PLoS One. 2024 Oct 24;19(10):e0308851. doi: 10.1371/journal.pone.0308851. eCollection 2024.
This study aimed to evaluate the cost-effectiveness of blood pressure (BP) screening strategies, including 1) home blood pressure measurement (HBPM), (2) serial screening by CBPM followed by HBPM among individuals with high BP i.e., clinic BP ≥140/90 mmHg (Serial1), (3) serial screening by CBPM followed by HBPM among individuals without high BP i.e., clinic blood pressure <140/90 mmHg (Serial2) compared to CBPM alone.
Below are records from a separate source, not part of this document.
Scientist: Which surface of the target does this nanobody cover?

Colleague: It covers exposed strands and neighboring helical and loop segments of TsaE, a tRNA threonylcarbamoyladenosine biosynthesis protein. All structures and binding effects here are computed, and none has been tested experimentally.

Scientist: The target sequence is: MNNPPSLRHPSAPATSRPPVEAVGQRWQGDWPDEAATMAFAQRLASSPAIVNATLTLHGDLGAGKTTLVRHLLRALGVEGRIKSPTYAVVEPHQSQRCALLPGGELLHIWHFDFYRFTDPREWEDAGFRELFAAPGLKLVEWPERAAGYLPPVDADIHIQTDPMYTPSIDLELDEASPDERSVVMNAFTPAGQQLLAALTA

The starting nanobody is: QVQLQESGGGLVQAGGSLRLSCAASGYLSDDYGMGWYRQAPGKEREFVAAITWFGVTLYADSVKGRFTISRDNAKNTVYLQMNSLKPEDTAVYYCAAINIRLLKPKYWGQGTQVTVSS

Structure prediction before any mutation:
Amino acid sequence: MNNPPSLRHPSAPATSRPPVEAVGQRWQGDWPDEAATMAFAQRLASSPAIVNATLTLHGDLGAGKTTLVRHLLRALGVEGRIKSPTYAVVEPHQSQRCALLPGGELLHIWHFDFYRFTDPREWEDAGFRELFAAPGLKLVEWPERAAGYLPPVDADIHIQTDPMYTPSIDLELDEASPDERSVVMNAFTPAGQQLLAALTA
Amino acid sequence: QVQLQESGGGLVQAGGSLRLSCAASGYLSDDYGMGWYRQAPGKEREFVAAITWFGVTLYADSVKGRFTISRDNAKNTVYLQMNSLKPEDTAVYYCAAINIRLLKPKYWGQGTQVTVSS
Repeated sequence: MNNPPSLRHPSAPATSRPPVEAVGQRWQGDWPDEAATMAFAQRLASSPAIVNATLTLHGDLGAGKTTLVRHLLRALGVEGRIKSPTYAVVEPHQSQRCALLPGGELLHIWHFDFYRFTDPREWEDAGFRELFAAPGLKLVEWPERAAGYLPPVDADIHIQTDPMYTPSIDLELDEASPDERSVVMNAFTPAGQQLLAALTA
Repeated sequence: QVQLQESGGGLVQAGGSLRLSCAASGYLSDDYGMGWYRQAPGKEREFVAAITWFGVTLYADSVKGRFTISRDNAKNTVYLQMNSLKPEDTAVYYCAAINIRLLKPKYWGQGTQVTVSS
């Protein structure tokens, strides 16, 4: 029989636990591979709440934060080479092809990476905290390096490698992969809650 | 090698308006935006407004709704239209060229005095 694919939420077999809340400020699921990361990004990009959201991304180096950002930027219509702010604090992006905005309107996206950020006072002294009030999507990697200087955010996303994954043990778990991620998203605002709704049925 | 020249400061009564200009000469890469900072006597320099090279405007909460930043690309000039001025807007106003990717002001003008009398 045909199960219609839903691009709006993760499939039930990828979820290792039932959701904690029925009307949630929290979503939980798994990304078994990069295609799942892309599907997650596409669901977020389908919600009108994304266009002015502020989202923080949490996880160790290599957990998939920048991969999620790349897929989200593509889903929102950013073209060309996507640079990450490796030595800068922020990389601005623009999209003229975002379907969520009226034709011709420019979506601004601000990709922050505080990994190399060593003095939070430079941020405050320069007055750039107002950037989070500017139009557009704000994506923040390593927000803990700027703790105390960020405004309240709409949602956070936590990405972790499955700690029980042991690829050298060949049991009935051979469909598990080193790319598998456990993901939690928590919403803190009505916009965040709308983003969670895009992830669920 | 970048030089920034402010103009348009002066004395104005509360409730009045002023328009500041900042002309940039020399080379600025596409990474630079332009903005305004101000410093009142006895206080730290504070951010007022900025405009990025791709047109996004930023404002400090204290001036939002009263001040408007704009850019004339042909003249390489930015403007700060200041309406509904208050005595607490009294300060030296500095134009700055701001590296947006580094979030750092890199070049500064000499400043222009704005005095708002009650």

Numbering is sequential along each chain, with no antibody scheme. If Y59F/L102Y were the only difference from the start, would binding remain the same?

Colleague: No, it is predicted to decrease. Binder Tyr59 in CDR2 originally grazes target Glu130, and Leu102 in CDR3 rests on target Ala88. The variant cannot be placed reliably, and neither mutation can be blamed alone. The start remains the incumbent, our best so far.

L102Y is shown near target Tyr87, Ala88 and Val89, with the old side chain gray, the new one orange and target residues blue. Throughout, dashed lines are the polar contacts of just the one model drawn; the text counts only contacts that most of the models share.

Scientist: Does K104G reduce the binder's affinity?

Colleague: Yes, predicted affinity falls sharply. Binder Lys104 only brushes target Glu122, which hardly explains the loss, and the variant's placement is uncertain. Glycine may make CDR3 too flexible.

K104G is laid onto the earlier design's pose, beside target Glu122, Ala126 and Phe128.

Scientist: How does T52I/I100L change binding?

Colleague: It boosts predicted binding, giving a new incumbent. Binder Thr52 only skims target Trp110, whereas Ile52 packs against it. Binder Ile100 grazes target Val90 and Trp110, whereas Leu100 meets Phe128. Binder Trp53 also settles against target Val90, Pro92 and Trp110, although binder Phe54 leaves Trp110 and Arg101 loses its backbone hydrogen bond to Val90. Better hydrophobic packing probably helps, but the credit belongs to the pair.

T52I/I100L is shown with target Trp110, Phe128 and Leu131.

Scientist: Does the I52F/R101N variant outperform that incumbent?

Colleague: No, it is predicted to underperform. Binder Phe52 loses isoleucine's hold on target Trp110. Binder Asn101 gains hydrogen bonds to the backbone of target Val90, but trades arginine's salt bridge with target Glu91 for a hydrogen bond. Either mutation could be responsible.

A Markov model was applied among Thai population aged 35 years who had not been previously diagnosed with hypertension (HT) during a lifetime horizon with one-year cycle length from a societal perspective. One-way and probabilistic sensitivity analyses using Monte Carlo simulation with 1,000 replications were performed. The total cost of Serial2 (118,283 baht) was the highest and followed by HBPM (110,767 baht), CBPM (110,588 baht) and Serial1 (78,310 baht). The total quality adjusted life years (QALYs) for the population undergoing BP screening with CBPM, HBPM, Serial1, and Serial2 were 22.1557, 22.1511, 22.1286, and 22.1564, respectively. Compared to CBPM, Serial1 was associated with an incremental cost saving of 32,278 and an incremental QALY loss of 0.0271, whereas HBPM was dominated by CBPM due to higher cost (179 baht) and fewer QALY (-0.0046). Additionally, the incremental cost-effectiveness ratio (ICER) of Serial2 was the highest (10,992,000 baht per QALY gained). Moreover, the incidence rate of HT among individuals at age 40-49 years was the most sensitive factor influencing the ICER of HBPM, Serial1 and Serial2. At the Thai societal willingness-to-pay (WTP) threshold of 160,000 baht per QALY gained, the cost saving associated with Serial1 outweighed the QALY loss. Therefore, it is recommended that Serial1 be implemented as a BP screening option in Thailand. This evidence informed policy information could be invaluable for policymakers in making decision regarding BP screening through village health volunteer mechanism in Thailand and similar settings.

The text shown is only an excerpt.